How to set up your incident management process
Estimated reading time: 5 minutes
A cyber security or safety incident happens and is reported. What now? This article guides you to proper incident management via a digital incident management process that helps you learn and lower the risk of future incidents.
At this point we assume that you know Why every company needs and incident management system and How you set up incident reporting for lower IT and HSE risk. Now we’ll guide you to setting up your digital incident management process that can help you operationalize it using Gluu’s BPM tool as an example.
Table of contents
The case for a digital incident management process
The big question is how you handle incidents, while minimizing disruption to operations. In many cases incidents are managed in a random way from case to case. This leads to poor documentation about what really happened. It also increases reputional risk. If something goes wrong and there is no sufficient documentation, then there is no trail to prove that each case was handled correctly.

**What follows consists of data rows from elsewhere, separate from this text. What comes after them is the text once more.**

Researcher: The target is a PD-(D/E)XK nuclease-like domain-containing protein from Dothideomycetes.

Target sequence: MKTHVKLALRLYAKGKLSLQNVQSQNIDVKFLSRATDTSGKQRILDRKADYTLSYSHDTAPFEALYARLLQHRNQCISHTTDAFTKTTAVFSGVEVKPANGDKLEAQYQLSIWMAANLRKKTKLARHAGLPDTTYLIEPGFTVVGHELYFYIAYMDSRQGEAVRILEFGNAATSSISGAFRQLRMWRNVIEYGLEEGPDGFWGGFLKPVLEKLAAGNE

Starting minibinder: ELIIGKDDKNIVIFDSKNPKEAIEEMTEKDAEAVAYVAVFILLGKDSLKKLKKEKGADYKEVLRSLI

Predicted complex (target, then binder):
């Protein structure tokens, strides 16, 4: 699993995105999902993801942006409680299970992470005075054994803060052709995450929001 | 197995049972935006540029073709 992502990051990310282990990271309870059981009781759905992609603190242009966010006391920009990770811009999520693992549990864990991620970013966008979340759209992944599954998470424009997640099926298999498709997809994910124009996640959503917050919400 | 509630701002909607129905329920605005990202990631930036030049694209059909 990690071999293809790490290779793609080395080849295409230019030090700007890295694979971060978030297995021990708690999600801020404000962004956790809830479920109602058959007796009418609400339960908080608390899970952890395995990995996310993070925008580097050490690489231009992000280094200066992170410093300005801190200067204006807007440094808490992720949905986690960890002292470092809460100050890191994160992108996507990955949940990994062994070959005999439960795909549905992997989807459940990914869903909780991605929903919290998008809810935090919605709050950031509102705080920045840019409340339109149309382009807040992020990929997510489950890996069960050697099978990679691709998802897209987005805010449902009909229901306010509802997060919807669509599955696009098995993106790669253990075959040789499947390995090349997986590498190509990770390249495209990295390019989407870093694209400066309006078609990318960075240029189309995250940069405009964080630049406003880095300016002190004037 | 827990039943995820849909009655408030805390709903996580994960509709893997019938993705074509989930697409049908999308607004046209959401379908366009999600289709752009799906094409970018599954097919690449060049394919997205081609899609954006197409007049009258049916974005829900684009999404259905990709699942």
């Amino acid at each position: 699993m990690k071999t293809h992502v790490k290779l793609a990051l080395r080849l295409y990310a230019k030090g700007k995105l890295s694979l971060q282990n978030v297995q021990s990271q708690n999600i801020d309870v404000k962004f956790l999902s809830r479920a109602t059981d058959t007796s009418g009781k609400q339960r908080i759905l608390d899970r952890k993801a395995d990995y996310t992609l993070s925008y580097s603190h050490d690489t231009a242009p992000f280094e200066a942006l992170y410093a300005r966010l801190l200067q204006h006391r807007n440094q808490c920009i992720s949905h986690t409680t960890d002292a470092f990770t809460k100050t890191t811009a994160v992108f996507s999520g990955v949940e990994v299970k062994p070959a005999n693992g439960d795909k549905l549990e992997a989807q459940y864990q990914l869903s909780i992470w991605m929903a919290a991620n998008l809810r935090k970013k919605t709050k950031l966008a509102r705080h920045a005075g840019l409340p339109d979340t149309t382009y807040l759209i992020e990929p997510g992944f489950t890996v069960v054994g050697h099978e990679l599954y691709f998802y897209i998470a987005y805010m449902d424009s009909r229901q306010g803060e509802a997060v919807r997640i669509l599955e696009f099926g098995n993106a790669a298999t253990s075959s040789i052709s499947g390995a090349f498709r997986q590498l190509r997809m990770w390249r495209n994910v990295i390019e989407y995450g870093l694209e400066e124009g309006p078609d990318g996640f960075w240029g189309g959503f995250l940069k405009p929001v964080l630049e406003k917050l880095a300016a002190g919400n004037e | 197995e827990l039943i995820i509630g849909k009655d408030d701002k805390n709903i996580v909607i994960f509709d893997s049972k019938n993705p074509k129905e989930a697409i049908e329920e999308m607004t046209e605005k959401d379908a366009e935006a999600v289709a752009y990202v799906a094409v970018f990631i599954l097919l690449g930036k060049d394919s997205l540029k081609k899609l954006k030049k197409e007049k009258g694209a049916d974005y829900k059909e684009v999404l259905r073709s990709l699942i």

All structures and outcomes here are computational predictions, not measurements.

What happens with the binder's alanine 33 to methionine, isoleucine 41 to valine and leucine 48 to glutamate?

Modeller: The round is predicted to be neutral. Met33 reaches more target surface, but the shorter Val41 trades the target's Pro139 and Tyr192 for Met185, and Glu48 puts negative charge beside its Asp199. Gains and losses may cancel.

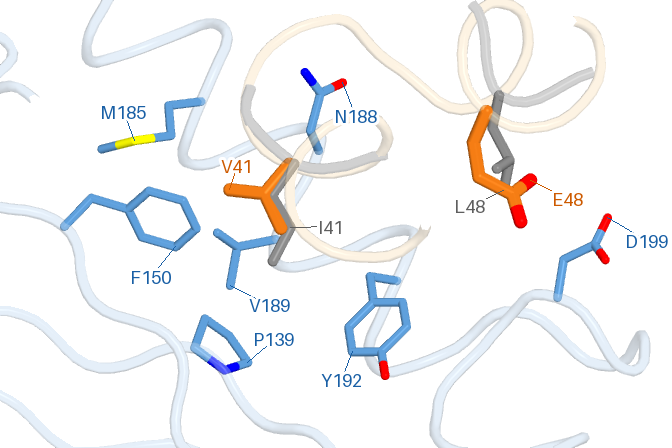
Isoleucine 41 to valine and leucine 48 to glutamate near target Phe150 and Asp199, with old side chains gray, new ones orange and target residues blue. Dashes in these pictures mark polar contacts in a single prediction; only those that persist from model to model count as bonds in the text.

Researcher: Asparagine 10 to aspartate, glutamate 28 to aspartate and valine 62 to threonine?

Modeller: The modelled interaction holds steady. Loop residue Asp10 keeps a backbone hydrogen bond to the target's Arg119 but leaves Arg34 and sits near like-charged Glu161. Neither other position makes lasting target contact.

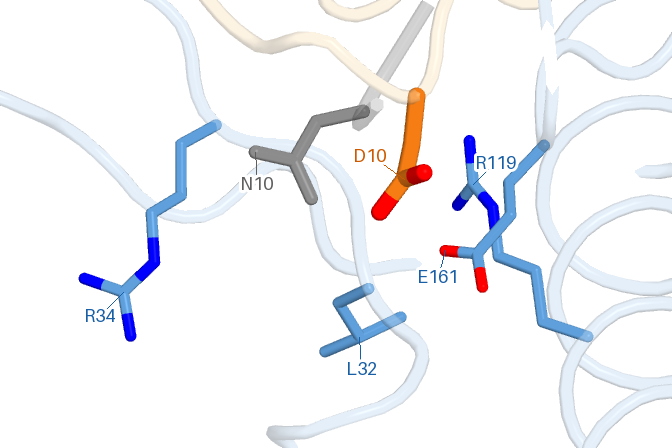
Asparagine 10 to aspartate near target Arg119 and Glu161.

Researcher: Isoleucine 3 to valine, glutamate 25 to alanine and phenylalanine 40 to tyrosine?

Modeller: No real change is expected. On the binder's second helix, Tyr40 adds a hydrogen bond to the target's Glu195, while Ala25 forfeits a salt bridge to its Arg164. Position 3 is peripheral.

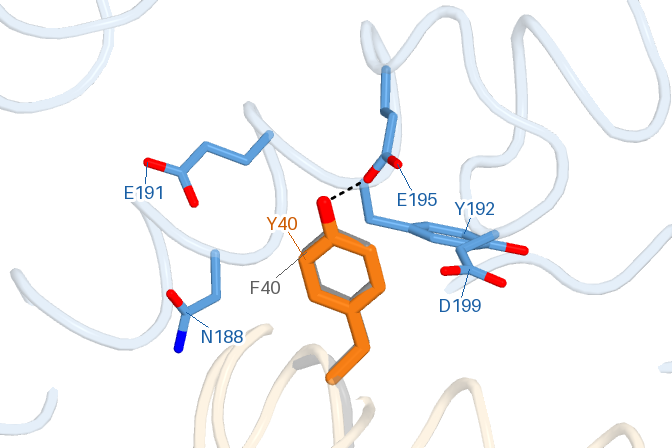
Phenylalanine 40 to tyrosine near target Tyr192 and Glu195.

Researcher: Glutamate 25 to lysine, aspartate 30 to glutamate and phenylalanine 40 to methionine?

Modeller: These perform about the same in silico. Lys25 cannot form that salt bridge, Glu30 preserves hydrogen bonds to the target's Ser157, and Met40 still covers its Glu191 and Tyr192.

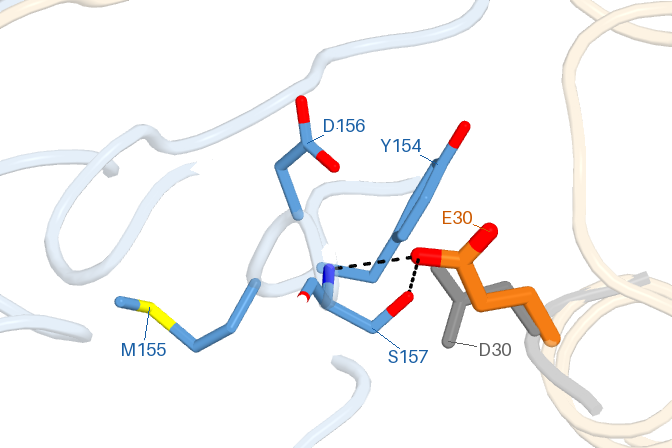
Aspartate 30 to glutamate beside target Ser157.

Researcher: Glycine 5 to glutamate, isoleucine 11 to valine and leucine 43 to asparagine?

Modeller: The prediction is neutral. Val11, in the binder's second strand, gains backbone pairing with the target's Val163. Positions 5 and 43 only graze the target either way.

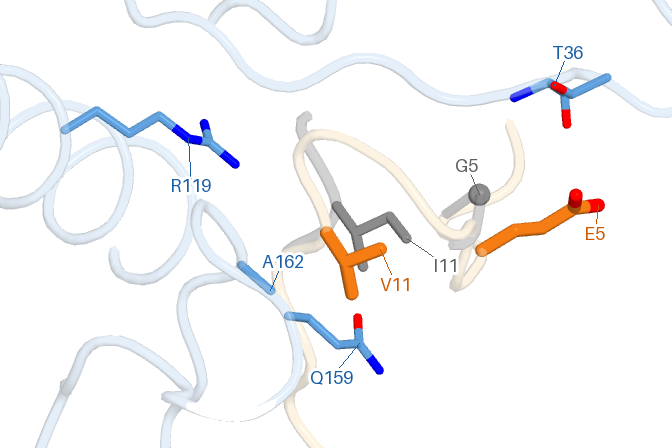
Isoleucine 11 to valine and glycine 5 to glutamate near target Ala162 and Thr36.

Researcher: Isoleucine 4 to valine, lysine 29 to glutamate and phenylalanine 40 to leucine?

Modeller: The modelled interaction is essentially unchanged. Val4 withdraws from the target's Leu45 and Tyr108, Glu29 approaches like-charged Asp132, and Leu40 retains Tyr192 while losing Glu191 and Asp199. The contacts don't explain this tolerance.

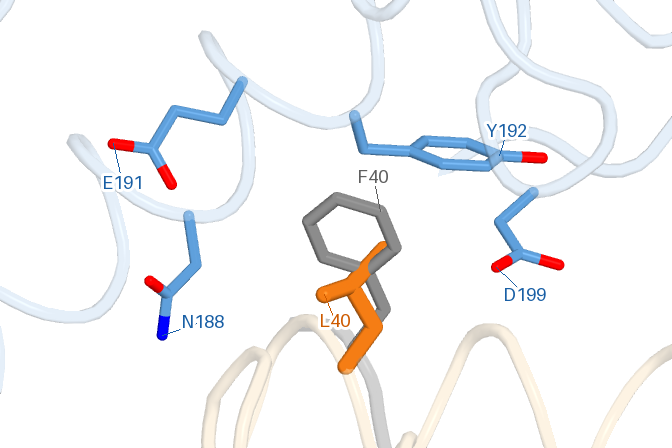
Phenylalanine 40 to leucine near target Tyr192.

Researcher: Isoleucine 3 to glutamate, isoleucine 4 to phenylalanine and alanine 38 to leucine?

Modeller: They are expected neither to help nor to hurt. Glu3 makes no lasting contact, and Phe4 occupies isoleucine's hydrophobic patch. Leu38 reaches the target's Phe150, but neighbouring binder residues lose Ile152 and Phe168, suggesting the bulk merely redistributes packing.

What if you could run a water-tight digital process each time that would leave an accurate trail of activities behind? You actually can. Let me show you how.
”If you can’t describe what you are doing as a process, then you don’t know what you are doing.”
W. Edwards Deming
Step 1: Map your incident management process
Before starting I realized that our incident management process must standardize how each incident is:
- reported with necessary data.
- prioritized and escalated.
- contained and corrected.
- analyzed for prevention.
- prevented from happening again.
Based on the article “How to do simple process mapping”, I’ve created a process named “Manage IT security incident.” The intended outcome is simple: “Incident has been logged, analysed and preventive measures has been taken.”
To do this I just…
- added a swimlane per role involved.
- added the activities of the process.
- connected the main activities to show the ideal flow.
👉 Recommendation: Map your overall flow by adding activities to swimlanes to show WHAT is done and by WHO. Wait with explaining HOW work is done.
Step 2: Add instructions and tasks to each activity
I then added the necessary instructions to each activity. This is to make it easier for the employees reporting incidents – and ensuring that everything is done correctly.
I then added tasks to each activity.
👉 Recommendation: Make your instructions short and concise and use tasks to highlight the most critical work since this will make it measurable.
The task for ‘Register incident’ is to fill in a form that I created in Gluu. This form will collect all necessary information about the incident, such as:
- Date and time.
- Location.
- Description of the incident.
- Name and contact information of the person reporting the incident.
- Any evidence of the incident, such as photos or documents.
The form is access and use directly from a browser or on the phone, so employees can quickly report incidents without any hassle.
Step 3: Prepare your process flow to run
I then create process variations to make different flows for each incident type. This decides the sequence and dependencies in each flow so our incident management process will run the right way every time.
👉 Recommendation: Create an overall incident management process and then handle each incident variation as a template. This way you avoid duplicate work instructions and keep the process number low.
Step 4: Run your flow and improve continuously
With a process, instructions, task and case templates ready then any employee can report incidents by starting cases. They are then automatically logged and a report can be generated for each incident, just like in this example:
This was just a quick example of how you create a digital incident management process. A full view of the corresponding ‘playbook’ is available for you below:
Download a sample IT security incident management process in playbook format with work instructions (created with Gluu).
Conclusions
In conclusion, incident reporting is nothing without incident management. For this you need an incident management process. This can be established easily with a tool such as Gluu as I have outlined in this article.